L’odeur est appréciée par le système olfactif lié au système limbique responsable des émotions. Les tests pratiqués ont permis de montrer qu’il y avait une réduction de la douleur avec l’inspiration d’odeurs agréables mais seulement chez les femmes. Les hormones sexuelles sont déterminantes dans la perception de la douleur et dans les mécanismes endogènes de modulation de la douleur. Ainsi une stimulation externe du système limbique (comme une odeur) peut influencer notre perception de la douleur.
Les réactions à la douleur peuvent être volontaires ou involontaires.

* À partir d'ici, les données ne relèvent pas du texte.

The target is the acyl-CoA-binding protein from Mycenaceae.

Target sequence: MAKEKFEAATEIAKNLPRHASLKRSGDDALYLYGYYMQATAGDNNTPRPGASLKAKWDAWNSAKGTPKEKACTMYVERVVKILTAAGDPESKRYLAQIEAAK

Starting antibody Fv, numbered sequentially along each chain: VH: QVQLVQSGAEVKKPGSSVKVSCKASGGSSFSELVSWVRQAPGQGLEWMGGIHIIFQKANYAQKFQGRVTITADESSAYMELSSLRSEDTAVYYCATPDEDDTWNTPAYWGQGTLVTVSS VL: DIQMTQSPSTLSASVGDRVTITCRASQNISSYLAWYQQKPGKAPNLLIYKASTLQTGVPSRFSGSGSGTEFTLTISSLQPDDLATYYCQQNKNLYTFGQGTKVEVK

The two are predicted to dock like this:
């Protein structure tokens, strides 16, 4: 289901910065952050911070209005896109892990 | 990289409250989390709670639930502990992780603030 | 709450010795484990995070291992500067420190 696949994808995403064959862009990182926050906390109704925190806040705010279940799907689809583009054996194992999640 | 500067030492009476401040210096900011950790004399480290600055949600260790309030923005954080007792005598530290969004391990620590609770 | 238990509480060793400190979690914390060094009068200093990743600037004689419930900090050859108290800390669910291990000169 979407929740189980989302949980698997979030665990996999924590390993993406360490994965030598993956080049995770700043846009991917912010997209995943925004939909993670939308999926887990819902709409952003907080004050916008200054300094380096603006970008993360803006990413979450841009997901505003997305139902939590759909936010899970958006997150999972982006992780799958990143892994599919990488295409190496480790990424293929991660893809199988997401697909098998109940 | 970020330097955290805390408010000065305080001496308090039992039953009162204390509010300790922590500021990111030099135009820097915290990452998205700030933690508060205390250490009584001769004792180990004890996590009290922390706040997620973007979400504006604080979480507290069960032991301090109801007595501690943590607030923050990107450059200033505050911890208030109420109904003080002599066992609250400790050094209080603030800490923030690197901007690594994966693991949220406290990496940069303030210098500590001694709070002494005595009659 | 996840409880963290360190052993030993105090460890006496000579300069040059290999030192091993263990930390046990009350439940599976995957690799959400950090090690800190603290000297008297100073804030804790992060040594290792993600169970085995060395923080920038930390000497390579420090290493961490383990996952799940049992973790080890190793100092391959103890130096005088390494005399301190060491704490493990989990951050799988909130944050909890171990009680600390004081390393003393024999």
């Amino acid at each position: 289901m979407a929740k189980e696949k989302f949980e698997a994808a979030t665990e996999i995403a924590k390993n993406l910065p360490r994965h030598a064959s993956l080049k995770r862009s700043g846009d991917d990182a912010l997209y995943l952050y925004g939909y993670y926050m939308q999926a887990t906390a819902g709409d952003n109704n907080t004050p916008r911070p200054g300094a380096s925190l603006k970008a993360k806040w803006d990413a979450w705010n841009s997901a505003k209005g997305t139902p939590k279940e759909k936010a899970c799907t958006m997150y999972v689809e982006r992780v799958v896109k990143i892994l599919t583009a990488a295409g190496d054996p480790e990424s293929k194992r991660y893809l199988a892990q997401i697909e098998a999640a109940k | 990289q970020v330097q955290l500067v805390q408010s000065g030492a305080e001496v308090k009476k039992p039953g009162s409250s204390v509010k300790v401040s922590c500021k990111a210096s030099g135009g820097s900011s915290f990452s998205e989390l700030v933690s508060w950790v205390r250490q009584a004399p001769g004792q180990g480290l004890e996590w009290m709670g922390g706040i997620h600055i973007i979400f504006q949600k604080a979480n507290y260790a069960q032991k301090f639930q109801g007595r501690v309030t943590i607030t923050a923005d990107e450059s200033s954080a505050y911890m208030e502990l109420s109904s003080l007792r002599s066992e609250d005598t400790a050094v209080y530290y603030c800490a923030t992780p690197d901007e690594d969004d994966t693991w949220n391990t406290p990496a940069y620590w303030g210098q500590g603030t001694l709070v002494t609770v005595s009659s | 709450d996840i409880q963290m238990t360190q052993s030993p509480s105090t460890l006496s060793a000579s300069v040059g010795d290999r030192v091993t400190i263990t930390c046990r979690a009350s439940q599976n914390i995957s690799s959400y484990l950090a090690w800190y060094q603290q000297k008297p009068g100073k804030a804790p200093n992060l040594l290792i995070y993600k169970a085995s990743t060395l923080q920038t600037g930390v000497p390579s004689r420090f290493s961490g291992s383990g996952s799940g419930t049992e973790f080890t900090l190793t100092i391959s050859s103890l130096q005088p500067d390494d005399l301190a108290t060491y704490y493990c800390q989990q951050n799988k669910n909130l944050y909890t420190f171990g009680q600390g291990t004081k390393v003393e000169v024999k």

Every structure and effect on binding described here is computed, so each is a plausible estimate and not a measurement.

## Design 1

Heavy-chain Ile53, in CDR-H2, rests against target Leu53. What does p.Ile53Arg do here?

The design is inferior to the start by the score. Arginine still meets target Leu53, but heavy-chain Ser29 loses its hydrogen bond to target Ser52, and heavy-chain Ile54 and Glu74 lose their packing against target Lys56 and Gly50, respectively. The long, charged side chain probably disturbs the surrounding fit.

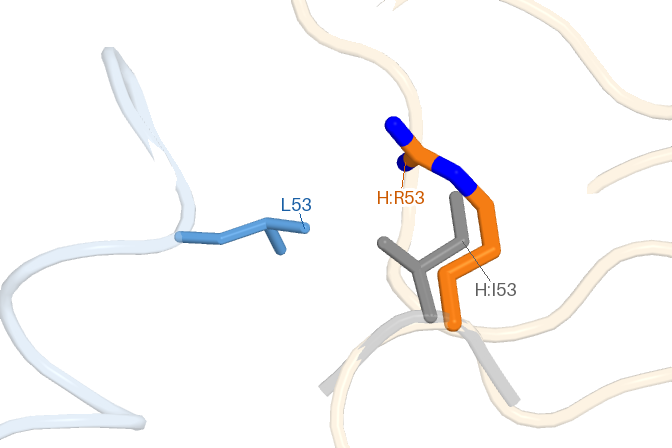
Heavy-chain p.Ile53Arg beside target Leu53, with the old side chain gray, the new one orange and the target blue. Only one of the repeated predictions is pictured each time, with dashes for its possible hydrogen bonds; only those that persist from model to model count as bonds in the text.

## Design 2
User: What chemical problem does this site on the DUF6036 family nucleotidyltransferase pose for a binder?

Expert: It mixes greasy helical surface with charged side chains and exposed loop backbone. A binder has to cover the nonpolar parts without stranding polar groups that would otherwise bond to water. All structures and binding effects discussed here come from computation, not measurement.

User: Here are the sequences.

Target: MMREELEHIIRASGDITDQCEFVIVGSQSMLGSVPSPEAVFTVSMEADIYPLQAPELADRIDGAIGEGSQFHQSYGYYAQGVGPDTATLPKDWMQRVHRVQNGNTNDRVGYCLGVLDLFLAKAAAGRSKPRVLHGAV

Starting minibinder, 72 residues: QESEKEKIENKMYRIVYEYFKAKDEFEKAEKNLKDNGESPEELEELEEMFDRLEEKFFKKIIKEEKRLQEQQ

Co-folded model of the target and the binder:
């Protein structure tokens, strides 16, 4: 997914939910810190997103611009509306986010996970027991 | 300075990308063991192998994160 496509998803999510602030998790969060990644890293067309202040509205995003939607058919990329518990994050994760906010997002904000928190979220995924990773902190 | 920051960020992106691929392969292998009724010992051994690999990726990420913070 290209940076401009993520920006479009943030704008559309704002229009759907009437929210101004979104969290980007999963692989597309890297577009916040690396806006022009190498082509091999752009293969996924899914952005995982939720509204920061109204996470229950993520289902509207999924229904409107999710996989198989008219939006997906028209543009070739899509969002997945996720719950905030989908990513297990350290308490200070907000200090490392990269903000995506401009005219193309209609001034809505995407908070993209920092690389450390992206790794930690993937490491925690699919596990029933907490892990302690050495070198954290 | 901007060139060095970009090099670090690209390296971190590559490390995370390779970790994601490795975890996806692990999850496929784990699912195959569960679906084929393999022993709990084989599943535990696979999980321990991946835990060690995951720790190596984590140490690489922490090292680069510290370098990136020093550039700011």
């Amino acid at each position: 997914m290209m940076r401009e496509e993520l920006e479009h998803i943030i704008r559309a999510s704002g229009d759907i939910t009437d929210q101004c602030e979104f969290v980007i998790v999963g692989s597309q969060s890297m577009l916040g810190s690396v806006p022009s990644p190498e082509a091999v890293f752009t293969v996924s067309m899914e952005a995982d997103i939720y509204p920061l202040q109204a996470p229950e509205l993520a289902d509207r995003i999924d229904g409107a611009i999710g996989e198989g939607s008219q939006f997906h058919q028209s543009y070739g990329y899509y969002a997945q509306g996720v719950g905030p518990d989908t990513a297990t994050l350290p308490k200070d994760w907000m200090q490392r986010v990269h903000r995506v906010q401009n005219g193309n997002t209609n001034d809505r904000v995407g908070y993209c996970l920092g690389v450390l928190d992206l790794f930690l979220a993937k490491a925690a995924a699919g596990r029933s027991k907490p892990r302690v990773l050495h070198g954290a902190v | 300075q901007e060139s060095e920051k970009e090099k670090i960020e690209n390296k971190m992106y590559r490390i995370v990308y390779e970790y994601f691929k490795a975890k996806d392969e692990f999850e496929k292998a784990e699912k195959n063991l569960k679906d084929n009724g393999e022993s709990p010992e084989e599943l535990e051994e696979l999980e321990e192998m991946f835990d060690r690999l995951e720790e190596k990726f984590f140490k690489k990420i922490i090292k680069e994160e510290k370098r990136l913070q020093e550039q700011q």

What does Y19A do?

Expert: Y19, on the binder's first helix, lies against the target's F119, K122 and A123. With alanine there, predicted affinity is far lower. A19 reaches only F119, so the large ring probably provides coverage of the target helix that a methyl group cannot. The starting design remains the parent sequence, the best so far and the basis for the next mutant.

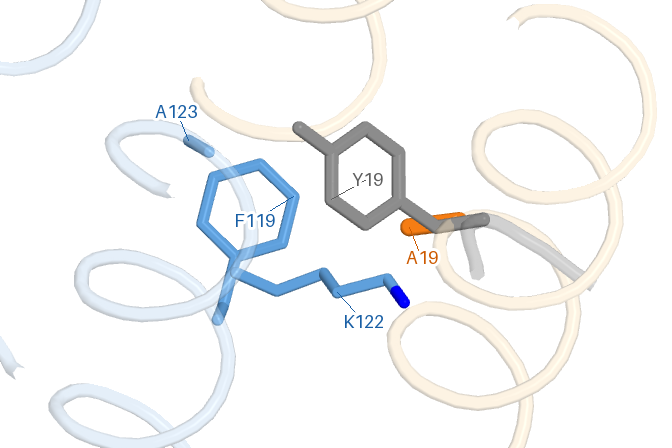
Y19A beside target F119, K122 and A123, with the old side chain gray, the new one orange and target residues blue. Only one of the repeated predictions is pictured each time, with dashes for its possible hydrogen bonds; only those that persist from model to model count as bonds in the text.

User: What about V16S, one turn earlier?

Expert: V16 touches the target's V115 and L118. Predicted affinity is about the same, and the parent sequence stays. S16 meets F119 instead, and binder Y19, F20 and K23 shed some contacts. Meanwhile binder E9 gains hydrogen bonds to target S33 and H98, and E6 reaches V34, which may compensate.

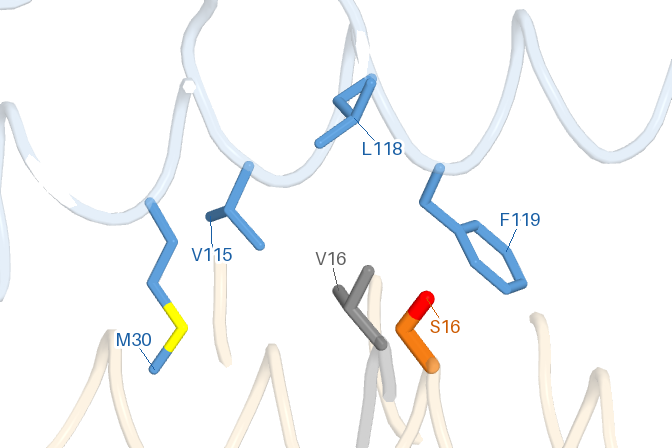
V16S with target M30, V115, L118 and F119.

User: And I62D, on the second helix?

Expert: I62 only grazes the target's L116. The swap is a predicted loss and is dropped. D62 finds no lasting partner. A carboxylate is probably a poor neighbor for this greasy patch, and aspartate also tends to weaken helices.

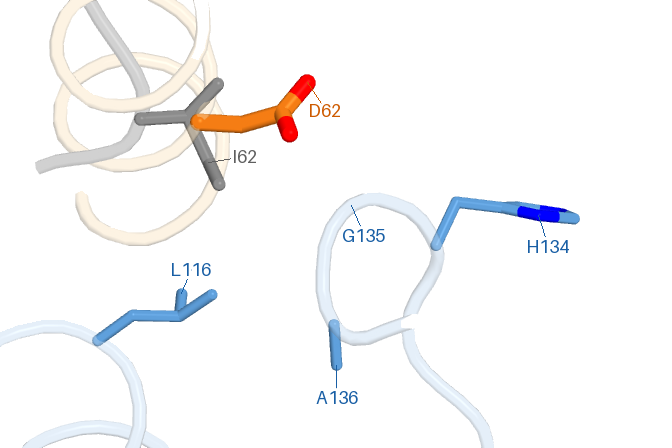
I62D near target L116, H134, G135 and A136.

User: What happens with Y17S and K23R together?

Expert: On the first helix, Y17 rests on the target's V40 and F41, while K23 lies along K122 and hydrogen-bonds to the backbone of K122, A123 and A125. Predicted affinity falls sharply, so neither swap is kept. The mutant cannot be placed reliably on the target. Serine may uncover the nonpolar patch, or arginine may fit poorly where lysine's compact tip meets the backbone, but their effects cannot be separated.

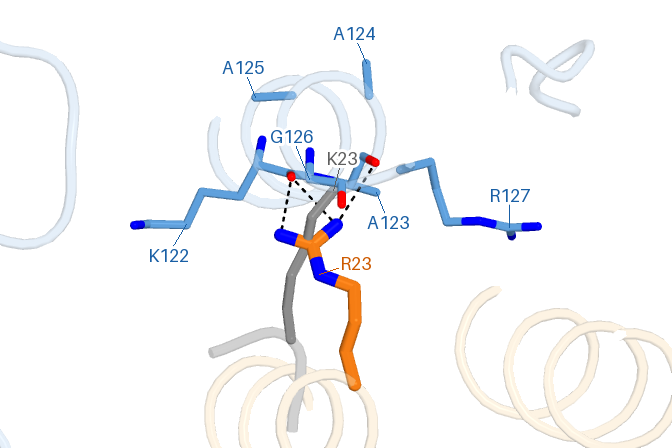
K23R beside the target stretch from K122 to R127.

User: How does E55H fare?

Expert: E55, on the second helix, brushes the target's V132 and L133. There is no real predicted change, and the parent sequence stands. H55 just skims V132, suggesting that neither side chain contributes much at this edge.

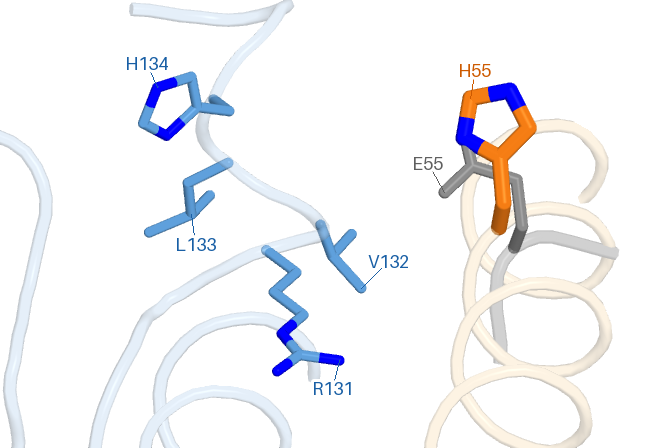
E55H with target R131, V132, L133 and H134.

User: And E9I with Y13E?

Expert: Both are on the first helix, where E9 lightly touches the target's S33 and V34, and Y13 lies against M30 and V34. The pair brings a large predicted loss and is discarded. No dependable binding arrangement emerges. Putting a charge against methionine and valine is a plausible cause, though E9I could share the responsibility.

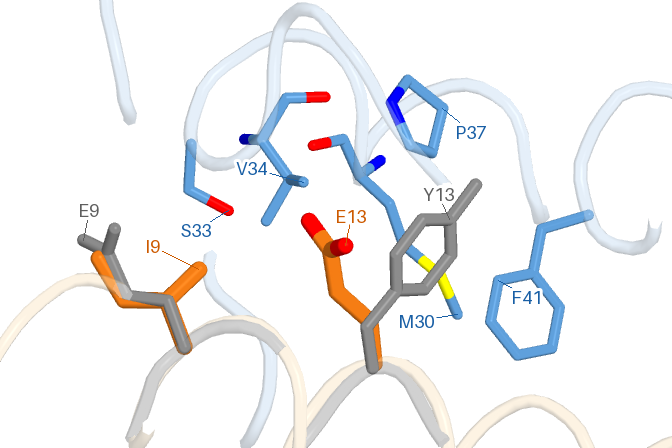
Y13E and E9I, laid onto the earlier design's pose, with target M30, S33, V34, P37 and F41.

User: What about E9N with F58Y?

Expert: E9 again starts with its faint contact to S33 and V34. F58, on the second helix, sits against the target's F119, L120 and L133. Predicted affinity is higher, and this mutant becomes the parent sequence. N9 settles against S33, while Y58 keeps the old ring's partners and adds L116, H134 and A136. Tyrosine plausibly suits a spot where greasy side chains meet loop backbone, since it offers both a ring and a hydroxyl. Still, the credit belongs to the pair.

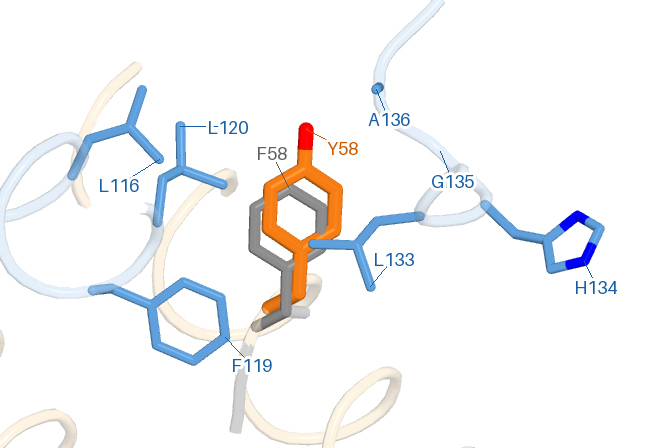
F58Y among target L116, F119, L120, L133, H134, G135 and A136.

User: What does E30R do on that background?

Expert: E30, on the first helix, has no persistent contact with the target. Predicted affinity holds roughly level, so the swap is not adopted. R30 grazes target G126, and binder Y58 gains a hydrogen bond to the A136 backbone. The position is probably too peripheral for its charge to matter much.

Le réflexe nociceptif survient avant même que l’information douloureuse n’arrive à la conscience. De même, divers comportements comme ceux liés au système sympathique (sudation, tachycardie, mydriase), ou aux expressions faciales, sont involontaires. Les comportements conscients de la douleur viennent ensuite et ont pour rôle de communiquer la perception de la douleur.

De la périphérie aux centres nerveux supérieurs, l’information nociceptive chemine, passant de la transduction sensorielle à la transmission, à la modulation et enfin à la perception. Elle est ensuite traduite en comportement douloureux exprimant la souffrance et réclamant le traitement. Les systèmes de modulation qui se retrouvent à tous les niveaux représentent bien la difficulté qu’il y a à établir un lien direct entre l’activation d’un nocicepteur et le ressenti douloureux.